How do you juggle the expectations of friends and family during the holidays?
- We have put a few traditions in place that we look forward to; everything else is gravy! We plan in advance to put up the tree and decorate together on either the Friday or Saturday after Thanksgiving. This long-standing tradition kicks off Christmas for us. In one day we decorate, bake cookies, listen to Christmas music, address Christmas cards, and watch a Christmas movie. We may not see one another the rest of the month, but that one day is full of memories and joy.
- With all my kids living in three different states, we may or may not be together on holidays. It is what it is. We’ve adjusted expectations accordingly and are thankful for any time we can have together.
- I’ve had to learn to say no, or my favorite phrase, “That is not going to work for me.” I’ve had to learn to set boundaries because no one else is going to do that for me.

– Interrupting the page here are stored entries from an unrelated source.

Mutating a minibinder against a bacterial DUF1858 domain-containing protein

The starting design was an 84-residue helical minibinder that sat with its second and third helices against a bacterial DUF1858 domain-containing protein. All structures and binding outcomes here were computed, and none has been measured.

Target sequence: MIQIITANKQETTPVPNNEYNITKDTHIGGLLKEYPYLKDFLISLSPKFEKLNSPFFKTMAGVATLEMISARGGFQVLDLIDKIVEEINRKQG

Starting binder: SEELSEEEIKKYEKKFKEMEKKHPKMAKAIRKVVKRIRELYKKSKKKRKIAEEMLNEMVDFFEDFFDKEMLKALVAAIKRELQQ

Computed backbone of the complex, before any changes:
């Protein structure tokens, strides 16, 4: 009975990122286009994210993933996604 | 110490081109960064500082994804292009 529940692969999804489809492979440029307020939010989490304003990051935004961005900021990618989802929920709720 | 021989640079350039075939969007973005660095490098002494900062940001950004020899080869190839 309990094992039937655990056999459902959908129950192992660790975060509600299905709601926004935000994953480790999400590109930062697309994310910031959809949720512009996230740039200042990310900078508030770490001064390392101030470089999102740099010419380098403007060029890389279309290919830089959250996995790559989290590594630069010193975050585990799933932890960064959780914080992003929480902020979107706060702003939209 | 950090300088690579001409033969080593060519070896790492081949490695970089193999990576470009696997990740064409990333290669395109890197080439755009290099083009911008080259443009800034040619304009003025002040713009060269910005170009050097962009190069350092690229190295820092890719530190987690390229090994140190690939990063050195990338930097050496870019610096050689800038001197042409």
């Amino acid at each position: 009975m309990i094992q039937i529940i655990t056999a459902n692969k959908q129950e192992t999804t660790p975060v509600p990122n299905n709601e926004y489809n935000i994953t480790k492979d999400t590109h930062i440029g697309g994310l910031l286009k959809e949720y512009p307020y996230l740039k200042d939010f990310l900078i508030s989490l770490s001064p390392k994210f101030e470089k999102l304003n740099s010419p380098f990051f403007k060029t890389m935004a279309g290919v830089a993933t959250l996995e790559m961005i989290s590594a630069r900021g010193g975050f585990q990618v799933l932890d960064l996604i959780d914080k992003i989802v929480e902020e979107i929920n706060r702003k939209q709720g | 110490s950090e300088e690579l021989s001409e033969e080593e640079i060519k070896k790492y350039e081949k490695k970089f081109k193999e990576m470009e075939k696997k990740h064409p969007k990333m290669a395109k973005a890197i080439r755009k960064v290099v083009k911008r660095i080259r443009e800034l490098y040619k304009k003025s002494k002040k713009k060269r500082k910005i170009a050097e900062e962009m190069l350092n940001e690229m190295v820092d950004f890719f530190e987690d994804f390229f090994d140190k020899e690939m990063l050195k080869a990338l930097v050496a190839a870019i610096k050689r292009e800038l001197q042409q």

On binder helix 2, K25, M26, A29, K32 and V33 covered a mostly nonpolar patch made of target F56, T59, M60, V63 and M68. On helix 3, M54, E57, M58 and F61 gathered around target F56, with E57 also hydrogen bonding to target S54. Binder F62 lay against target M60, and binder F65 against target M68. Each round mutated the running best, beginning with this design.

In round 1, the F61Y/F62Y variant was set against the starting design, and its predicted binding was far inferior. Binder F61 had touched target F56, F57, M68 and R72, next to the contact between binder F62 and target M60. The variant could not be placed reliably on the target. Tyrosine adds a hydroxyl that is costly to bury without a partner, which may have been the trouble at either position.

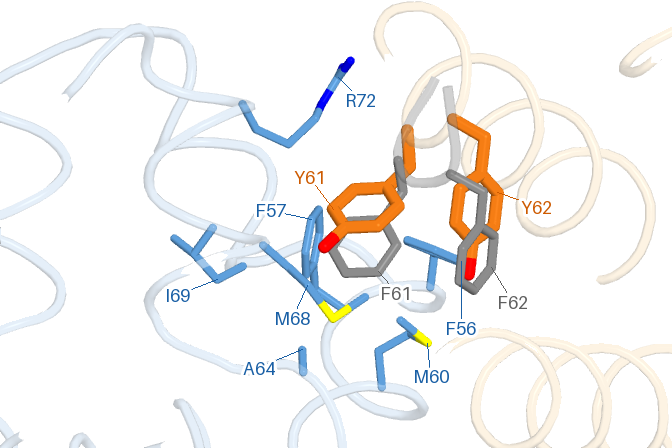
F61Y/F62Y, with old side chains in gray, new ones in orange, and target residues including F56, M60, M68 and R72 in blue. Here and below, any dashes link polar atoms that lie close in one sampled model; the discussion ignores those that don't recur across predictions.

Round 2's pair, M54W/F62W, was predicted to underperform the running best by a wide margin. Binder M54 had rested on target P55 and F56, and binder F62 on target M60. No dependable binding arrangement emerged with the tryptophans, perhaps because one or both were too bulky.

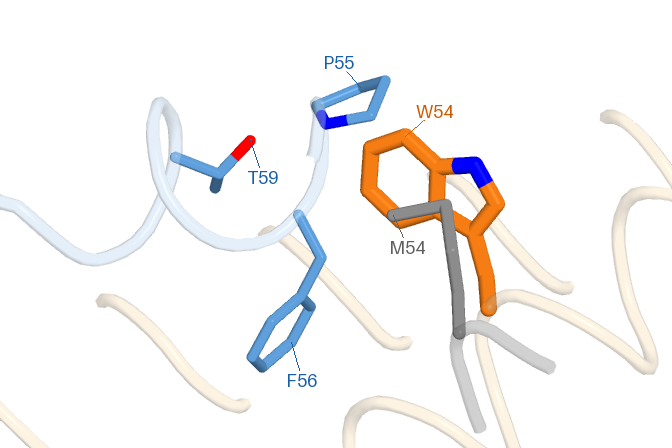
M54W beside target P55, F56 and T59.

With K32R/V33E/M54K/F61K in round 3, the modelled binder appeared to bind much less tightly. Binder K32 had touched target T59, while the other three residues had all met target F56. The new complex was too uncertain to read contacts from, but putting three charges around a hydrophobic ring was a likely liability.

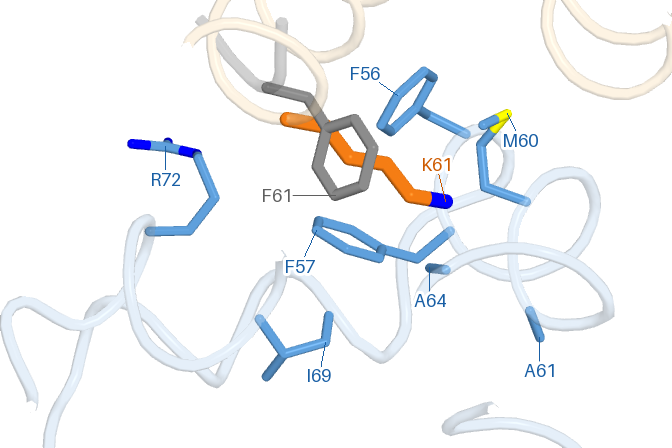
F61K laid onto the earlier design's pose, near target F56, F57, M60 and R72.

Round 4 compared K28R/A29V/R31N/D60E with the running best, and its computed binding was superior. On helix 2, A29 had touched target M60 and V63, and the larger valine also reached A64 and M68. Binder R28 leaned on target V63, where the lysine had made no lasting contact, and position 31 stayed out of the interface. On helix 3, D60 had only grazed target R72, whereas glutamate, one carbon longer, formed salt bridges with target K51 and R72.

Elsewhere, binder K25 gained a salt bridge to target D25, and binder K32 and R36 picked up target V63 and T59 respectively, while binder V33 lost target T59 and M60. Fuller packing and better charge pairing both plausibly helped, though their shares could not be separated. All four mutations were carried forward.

Why is it hard to set boundaries?
- Oftentimes there are so many great opportunities available during the holidays—parties, programs, ways to give—things that you might not do any other time during the year. We gather with people we may not see during other times during the year. And usually, we have some holiday or vacation time available—but it doesn’t mean we have to fill every moment. It is understandable that we don’t want to miss making the holidays special and memorable. Therefore, when we see an empty calendar, we start filling in the days. Ultimately, we fail to leave margin for unexpected invites or time needed for rest.
- We usually want to make holidays a joyful time. We want to make sure those around us are happy. But sometimes overplanning and activity brings exhaustion rather than joy.
- We want everyone to be happy and no one’s feelings to be hurt. We want everyone to feel welcomed. In reality, putting boundaries in place can feel harsh or unkind, but in the long run, boundaries can help keep the peace and the peace of mind when many different expectations and personalities are in play in a family gathering.
What advice would you give to someone who finds it difficult to maintain healthy boundaries?
- Ask yourself these questions:
- Am I making this decision to please God or please others? (Remember God should be first in your life!) Do I really want to do this, or is it just one more thing on the list?
- Does this option focus on Christ or consumerism at Christmas?
- If you could only do one extra thing per week between Thanksgiving and New Year’s, what would you choose? Would this be the one thing I would choose for this week?
- How is this activity or choice bringing me closer to Christ?
- One of the best phrases you can use is, “That is not going to work for me.” It is a polite way to say no. You do not have to give the reason but only the simple answer that whatever you are being invited to or asked to do is not going to work for you. Try it!
- Think about what may have bothered you in the holidays last year and write out a few boundaries in advance that make you feel safe in settings where you may have felt vulnerable or overwhelmed in the past. A boundary can be like a goal for yourself. You could begin by writing a goal and then writing a boundary that will help you reach that goal.
1. Dr. Henry Cloud and Dr. John Townsend, Boundaries (Grand Rapids, MI: Zondervan, 2008).